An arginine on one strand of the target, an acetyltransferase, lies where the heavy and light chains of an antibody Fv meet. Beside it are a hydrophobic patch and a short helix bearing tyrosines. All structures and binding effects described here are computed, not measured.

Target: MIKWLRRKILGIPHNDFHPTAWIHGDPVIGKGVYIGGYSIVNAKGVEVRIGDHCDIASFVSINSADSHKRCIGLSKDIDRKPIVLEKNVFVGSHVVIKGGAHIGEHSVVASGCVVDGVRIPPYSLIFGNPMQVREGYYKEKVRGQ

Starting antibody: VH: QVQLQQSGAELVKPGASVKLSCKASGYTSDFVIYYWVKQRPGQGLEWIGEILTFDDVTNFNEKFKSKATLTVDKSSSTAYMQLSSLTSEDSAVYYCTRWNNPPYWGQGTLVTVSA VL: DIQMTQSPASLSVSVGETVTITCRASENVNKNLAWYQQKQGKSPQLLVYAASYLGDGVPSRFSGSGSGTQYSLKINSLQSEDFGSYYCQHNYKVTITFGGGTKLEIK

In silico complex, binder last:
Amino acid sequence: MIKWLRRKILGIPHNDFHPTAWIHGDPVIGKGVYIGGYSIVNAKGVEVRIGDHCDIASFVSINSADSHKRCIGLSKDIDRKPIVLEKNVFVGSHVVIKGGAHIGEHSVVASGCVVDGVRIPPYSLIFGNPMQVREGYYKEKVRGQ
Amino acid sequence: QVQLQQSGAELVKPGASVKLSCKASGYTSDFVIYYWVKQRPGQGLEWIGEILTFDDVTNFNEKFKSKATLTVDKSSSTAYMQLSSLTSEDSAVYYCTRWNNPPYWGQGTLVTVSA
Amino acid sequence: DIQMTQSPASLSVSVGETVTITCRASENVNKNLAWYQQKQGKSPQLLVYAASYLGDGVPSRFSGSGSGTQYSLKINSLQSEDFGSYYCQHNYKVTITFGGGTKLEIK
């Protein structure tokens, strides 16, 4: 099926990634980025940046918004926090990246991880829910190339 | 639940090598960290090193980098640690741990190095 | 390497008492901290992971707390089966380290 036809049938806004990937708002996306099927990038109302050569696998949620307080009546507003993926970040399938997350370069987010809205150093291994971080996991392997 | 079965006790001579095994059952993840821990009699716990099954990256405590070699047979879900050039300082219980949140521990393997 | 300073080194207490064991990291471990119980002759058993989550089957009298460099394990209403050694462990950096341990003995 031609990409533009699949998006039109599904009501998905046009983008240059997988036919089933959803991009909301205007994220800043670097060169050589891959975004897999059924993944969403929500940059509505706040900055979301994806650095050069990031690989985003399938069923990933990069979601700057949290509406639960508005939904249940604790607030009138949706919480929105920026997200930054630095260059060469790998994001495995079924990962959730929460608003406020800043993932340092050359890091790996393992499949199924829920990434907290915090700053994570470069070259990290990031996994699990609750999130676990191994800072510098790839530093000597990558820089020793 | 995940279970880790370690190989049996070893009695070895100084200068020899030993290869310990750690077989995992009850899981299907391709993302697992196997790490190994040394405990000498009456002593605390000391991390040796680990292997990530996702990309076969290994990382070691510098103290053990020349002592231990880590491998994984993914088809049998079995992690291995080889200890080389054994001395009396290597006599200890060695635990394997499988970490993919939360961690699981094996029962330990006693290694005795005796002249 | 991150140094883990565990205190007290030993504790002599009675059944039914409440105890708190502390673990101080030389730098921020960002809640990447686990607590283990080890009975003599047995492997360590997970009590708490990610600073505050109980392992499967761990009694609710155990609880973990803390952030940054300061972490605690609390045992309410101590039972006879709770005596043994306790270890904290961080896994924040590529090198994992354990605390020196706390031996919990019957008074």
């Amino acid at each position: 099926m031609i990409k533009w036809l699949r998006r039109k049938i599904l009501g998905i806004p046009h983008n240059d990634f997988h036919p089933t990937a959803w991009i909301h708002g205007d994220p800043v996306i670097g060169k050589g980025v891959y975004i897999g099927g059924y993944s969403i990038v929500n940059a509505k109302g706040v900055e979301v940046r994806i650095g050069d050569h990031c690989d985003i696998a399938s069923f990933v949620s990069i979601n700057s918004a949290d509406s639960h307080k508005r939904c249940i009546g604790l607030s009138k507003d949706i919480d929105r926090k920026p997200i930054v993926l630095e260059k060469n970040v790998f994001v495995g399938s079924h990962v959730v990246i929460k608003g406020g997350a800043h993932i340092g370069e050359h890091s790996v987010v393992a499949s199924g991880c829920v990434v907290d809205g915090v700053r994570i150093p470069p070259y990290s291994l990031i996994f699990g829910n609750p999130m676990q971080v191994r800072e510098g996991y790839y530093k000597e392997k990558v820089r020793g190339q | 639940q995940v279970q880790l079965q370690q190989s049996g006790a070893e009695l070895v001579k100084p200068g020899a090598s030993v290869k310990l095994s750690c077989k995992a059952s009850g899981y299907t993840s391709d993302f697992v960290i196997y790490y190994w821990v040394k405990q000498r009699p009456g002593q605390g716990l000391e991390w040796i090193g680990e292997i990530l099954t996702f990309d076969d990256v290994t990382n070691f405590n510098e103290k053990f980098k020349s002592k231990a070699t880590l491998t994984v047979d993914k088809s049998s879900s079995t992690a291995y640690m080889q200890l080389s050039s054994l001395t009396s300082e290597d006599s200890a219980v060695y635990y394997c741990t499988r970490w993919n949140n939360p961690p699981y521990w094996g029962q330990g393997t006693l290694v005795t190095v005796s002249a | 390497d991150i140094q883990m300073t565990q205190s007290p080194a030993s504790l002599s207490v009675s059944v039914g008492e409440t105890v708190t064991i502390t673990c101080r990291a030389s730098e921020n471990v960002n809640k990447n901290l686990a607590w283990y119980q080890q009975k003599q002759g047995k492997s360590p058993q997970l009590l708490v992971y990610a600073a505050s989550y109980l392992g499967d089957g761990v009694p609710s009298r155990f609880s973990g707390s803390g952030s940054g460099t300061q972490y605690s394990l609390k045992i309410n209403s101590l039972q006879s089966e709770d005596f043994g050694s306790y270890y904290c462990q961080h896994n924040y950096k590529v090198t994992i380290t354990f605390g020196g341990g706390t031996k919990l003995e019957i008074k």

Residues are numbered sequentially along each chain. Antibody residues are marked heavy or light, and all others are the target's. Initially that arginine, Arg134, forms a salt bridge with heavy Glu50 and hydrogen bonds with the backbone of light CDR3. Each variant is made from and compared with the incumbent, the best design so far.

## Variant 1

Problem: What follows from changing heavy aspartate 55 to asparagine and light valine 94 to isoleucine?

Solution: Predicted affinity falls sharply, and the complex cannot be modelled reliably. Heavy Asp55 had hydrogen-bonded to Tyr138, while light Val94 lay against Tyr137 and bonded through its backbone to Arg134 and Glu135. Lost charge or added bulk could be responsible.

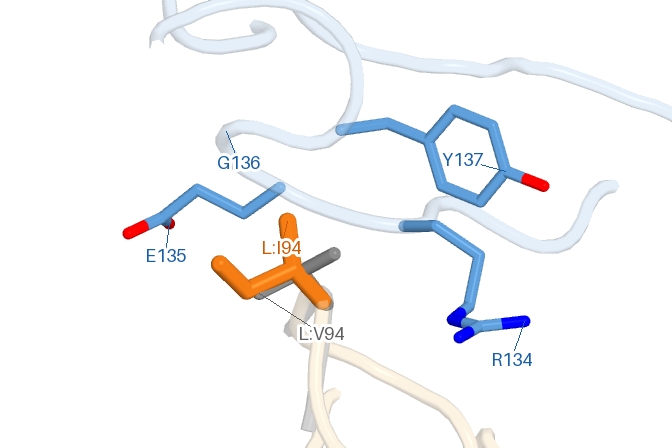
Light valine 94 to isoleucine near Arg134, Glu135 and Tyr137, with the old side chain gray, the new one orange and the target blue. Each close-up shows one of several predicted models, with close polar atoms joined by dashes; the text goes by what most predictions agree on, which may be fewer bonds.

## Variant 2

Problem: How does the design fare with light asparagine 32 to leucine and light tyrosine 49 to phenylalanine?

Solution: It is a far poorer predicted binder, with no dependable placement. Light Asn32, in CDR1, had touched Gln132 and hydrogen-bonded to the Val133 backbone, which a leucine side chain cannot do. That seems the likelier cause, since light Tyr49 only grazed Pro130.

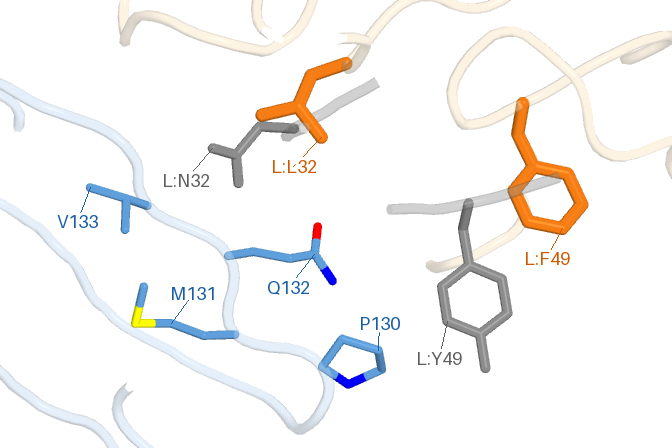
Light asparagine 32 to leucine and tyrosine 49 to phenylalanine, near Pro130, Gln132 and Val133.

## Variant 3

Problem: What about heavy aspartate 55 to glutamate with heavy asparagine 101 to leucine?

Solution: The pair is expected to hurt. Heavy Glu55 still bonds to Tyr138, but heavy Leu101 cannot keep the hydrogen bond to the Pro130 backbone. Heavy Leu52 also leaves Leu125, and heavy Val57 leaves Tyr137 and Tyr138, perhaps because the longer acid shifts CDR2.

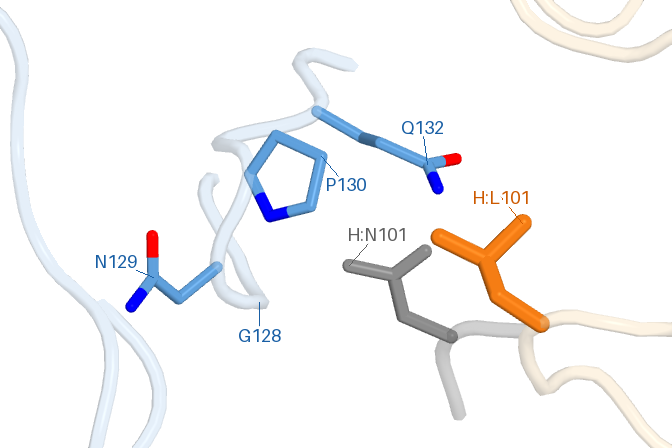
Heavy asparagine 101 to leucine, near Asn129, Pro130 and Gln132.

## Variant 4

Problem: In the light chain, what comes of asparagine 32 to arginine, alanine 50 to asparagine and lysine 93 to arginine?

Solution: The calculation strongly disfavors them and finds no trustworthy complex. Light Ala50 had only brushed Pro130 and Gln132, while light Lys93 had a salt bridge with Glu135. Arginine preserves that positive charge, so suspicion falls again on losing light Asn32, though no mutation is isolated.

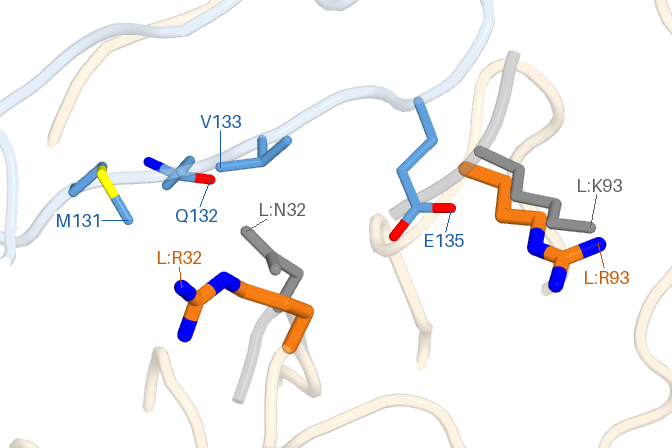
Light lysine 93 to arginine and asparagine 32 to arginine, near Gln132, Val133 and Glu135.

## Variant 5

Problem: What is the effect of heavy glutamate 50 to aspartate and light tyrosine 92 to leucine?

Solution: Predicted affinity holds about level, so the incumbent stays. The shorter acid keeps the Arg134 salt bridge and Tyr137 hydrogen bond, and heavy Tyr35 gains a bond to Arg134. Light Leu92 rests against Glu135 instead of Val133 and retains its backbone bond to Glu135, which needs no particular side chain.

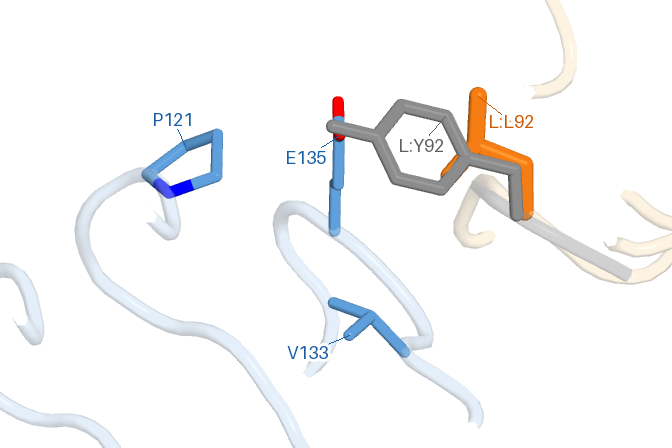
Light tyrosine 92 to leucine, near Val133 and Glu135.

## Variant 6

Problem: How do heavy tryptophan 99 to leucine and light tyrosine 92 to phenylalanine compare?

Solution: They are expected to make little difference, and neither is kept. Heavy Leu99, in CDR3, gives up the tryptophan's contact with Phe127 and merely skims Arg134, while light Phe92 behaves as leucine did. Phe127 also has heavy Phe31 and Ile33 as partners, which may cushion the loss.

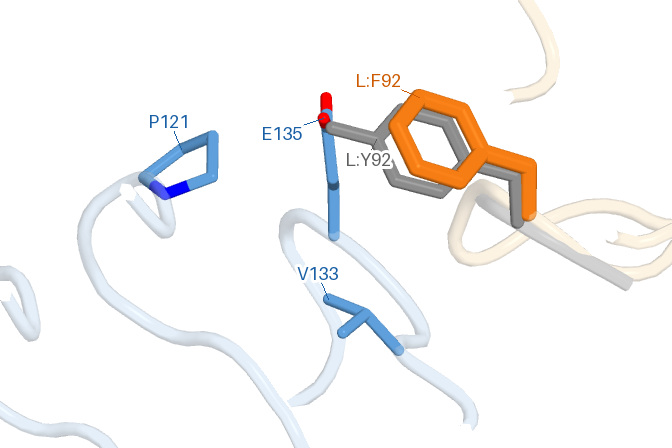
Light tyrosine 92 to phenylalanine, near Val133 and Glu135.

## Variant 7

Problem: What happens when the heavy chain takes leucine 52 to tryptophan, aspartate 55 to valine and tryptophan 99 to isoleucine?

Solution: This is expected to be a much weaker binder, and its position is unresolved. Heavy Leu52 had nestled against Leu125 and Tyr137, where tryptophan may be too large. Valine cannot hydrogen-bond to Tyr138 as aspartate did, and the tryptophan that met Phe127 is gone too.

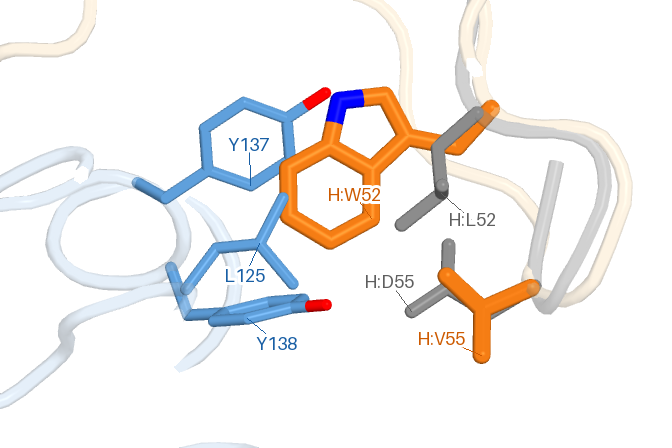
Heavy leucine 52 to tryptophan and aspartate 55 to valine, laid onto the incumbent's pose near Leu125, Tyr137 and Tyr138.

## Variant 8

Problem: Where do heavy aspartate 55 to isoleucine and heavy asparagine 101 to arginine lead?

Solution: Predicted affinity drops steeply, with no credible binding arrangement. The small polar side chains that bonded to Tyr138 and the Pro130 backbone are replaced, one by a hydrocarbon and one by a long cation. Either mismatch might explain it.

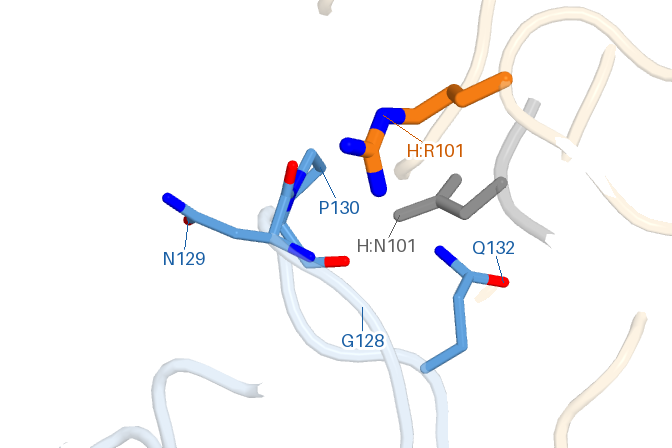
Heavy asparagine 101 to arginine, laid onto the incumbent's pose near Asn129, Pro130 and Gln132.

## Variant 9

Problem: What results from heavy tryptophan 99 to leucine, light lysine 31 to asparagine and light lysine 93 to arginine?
★ ★ ★ ★ ★
Copy out each line of the records where the word "asparagine" appears.

▶ [Task result]:
Problem: What follows from changing heavy aspartate 55 to asparagine and light valine 94 to isoleucine?
Problem: How does the design fare with light asparagine 32 to leucine and light tyrosine 49 to phenylalanine?
Light asparagine 32 to leucine and tyrosine 49 to phenylalanine, near Pro130, Gln132 and Val133.
Problem: What about heavy aspartate 55 to glutamate with heavy asparagine 101 to leucine?
Heavy asparagine 101 to leucine, near Asn129, Pro130 and Gln132.
Problem: In the light chain, what comes of asparagine 32 to arginine, alanine 50 to asparagine and lysine 93 to arginine?
Light lysine 93 to arginine and asparagine 32 to arginine, near Gln132, Val133 and Glu135.
Problem: Where do heavy aspartate 55 to isoleucine and heavy asparagine 101 to arginine lead?
Heavy asparagine 101 to arginine, laid onto the incumbent's pose near Asn129, Pro130 and Gln132.
Problem: What results from heavy tryptophan 99 to leucine, light lysine 31 to asparagine and light lysine 93 to arginine?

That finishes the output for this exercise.